Health at Every Size (HAES)

Health at Every Size (HAES) is a health model and wellness philosophy I’m becoming increasingly passionate about. It’s non-traditional. I can’t imagine it’ll ever become the multi-billion dollar industry that the diet and weight loss industry has become (though I’m sure someone will take a stab at that!). It isn’t a quick fix. And it’s not what most people are talking about. But when everything else has failed–maybe it’s time we approach health in a radically different way. 

An excerpt from “Health at Every Size: The Surprising Truth About Your Weight” by Linda Bacon, PhD.

“Let’s face facts. We’ve lost the war on obesity. Fighting fat hasn’t made the fat go away. And being thinner, even if we knew how to successfully accomplish it, will not necessarily make us healthier or happier. The war on obesity has taken its toll. Extensive “collateral damage” has resulted: Food and body preoccupation, self-hatred, eating disorders, discrimination, poor health… Few of us are at peace with our bodies, whether because we’re fat or because we fear becoming fat. Health at Every Size is the new peace movement.”
The Association for Size Diversity and Health (ASDAH) defines some of the principles of Health at Every Size (HAES).

“The HAES Principles are:

Weight Inclusivity: Accept and respect the inherent diversity of body shapes and sizes and reject the idealizing or pathologizing of specific weights.

Health Enhancement: Support health policies that improve and equalize access to information and services, and personal practices that improve human well-being, including attention to individual physical, economic, social, spiritual, emotional, and other needs.

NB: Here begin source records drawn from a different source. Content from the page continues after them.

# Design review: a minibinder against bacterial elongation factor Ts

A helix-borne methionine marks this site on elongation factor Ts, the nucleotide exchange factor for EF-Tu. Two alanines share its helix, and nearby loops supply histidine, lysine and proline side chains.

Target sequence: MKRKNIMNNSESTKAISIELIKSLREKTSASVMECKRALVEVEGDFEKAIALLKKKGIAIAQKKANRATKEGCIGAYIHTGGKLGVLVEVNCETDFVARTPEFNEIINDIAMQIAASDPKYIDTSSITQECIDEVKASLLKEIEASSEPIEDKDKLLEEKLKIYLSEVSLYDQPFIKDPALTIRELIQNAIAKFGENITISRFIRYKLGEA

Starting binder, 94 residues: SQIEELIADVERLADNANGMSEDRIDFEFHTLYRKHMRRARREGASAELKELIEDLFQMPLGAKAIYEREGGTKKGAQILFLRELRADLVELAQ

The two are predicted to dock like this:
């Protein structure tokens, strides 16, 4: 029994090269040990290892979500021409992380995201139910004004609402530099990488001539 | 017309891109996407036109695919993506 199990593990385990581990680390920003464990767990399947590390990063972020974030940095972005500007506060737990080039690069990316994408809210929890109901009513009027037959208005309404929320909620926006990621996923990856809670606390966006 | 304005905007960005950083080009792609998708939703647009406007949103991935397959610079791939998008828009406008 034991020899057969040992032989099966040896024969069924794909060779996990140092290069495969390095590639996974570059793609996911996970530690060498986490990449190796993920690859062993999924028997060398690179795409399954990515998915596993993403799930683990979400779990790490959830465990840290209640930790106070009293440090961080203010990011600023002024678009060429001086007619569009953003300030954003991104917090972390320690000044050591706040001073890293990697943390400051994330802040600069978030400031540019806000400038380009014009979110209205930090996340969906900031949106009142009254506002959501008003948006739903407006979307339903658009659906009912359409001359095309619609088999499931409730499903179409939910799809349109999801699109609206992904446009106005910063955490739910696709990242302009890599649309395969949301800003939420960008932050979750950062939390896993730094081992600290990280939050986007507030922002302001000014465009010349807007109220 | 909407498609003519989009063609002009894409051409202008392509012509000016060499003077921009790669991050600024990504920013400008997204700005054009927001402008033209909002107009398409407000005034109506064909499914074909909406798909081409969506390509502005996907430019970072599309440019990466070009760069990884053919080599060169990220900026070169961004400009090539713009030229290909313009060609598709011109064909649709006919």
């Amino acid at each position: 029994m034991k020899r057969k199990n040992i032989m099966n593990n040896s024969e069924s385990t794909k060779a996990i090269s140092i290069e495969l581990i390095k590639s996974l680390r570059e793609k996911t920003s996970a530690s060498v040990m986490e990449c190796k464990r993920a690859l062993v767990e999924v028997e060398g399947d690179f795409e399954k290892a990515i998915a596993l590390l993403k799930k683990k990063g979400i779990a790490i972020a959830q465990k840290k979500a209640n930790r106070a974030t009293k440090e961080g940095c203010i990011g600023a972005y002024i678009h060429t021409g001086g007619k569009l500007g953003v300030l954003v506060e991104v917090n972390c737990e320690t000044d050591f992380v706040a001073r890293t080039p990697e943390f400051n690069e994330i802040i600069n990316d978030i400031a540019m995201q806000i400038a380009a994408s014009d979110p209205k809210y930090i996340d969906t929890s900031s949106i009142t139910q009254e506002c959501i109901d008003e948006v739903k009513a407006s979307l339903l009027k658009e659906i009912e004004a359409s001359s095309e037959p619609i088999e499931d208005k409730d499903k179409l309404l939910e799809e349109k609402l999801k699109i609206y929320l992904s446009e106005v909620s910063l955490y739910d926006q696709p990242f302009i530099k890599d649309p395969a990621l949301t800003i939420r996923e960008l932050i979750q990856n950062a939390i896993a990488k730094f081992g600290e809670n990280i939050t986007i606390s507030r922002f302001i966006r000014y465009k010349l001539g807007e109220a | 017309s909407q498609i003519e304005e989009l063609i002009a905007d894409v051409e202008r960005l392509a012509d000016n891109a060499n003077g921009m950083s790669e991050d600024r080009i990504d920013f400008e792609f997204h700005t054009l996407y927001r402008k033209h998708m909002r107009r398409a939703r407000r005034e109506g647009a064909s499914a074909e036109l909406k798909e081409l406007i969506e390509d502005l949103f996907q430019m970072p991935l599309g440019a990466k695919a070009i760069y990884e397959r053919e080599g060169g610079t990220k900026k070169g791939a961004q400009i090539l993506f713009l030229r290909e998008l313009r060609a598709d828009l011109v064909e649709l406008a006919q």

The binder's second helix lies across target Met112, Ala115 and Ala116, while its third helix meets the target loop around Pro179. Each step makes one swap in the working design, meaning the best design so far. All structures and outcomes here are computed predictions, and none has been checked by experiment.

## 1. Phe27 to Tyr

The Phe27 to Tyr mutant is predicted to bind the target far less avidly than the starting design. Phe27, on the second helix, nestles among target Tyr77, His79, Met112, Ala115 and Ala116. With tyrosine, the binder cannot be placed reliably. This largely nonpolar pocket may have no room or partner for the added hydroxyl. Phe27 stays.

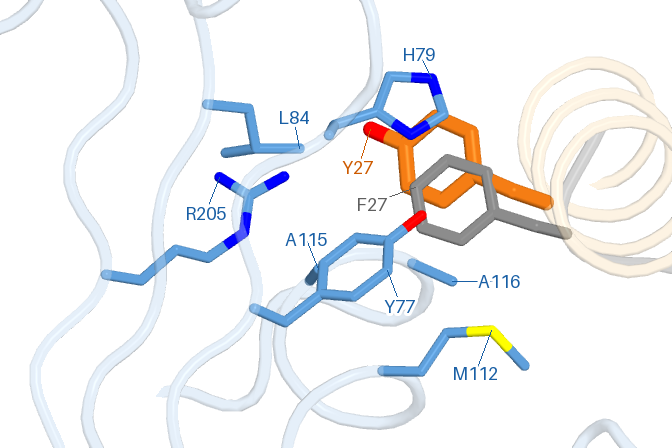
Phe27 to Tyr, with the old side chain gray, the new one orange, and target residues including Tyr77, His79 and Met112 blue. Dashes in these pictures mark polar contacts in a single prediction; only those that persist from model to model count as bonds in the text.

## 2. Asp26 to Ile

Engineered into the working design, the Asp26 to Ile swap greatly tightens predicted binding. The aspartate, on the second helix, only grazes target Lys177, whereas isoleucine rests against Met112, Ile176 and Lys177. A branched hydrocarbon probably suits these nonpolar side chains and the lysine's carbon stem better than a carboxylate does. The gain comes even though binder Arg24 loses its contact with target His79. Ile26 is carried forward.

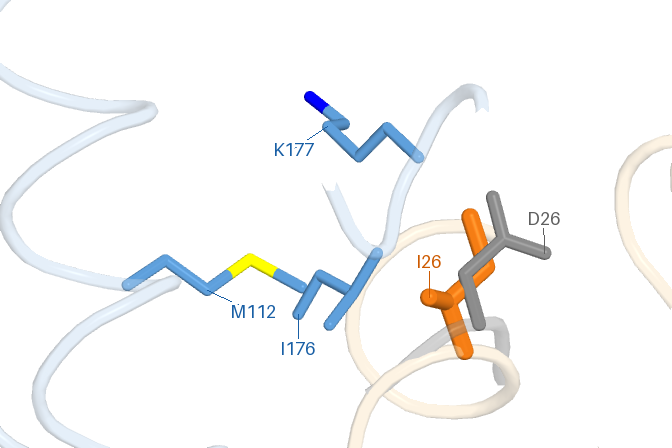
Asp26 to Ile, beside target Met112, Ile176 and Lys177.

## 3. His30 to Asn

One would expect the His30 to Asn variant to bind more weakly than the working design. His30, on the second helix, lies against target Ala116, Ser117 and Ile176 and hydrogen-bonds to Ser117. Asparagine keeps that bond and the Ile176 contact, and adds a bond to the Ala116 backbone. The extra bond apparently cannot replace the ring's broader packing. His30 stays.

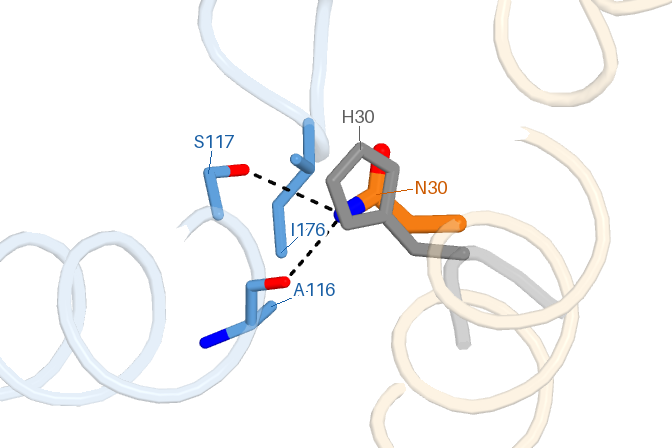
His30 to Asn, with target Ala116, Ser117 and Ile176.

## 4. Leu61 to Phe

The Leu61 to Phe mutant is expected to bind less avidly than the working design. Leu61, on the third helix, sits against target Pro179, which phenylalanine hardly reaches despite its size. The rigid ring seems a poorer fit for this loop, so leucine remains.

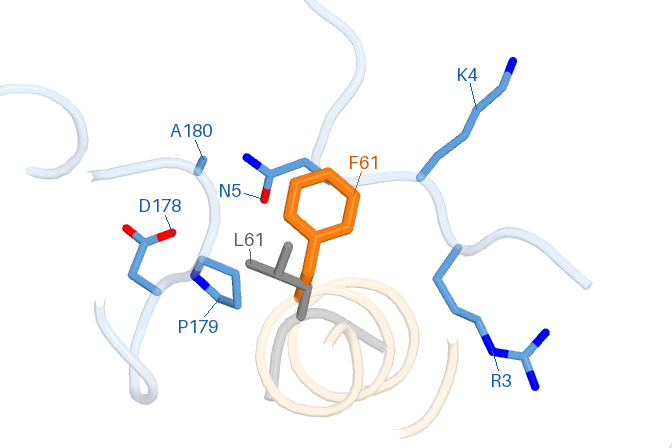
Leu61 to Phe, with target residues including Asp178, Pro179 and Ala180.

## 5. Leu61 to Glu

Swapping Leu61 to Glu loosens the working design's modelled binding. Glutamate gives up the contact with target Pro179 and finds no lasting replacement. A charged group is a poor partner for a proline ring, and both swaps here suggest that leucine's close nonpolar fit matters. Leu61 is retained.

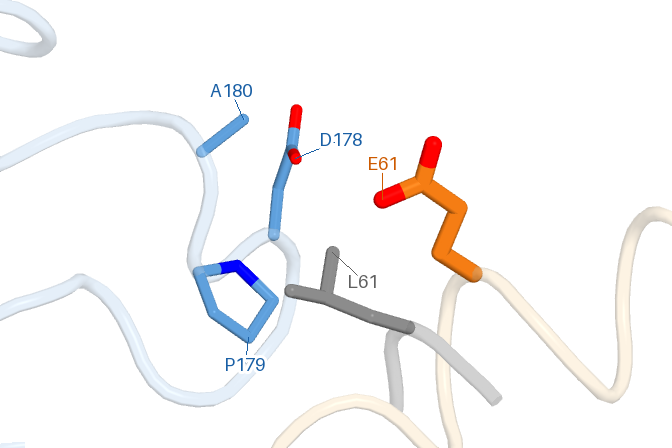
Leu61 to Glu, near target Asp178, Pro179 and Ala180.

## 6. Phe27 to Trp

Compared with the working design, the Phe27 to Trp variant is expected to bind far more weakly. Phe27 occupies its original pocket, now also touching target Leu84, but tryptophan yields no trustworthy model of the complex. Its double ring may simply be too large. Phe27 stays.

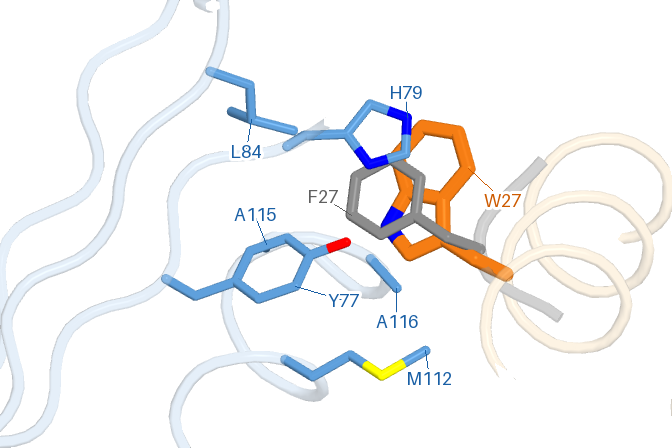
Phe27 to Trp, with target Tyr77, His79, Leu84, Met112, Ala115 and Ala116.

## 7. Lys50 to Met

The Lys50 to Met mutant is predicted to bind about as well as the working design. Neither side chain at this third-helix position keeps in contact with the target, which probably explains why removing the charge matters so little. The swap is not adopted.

Respectful Care: Acknowledge our biases, and work to end weight discrimination, weight stigma, and weight bias. Provide information and services from an understanding that socio-economic status, race, gender, sexual orientation, age, and other identities impact weight stigma, and support environments that address these inequities.

Eating for Well-being: Promote flexible, individualized eating based on hunger, satiety, nutritional needs, and pleasure, rather than any externally regulated eating plan focused on weight control.

Life-Enhancing Movement: Support physical activities that allow people of all sizes, abilities, and interests to engage in enjoyable movement, to the degree that they choose.”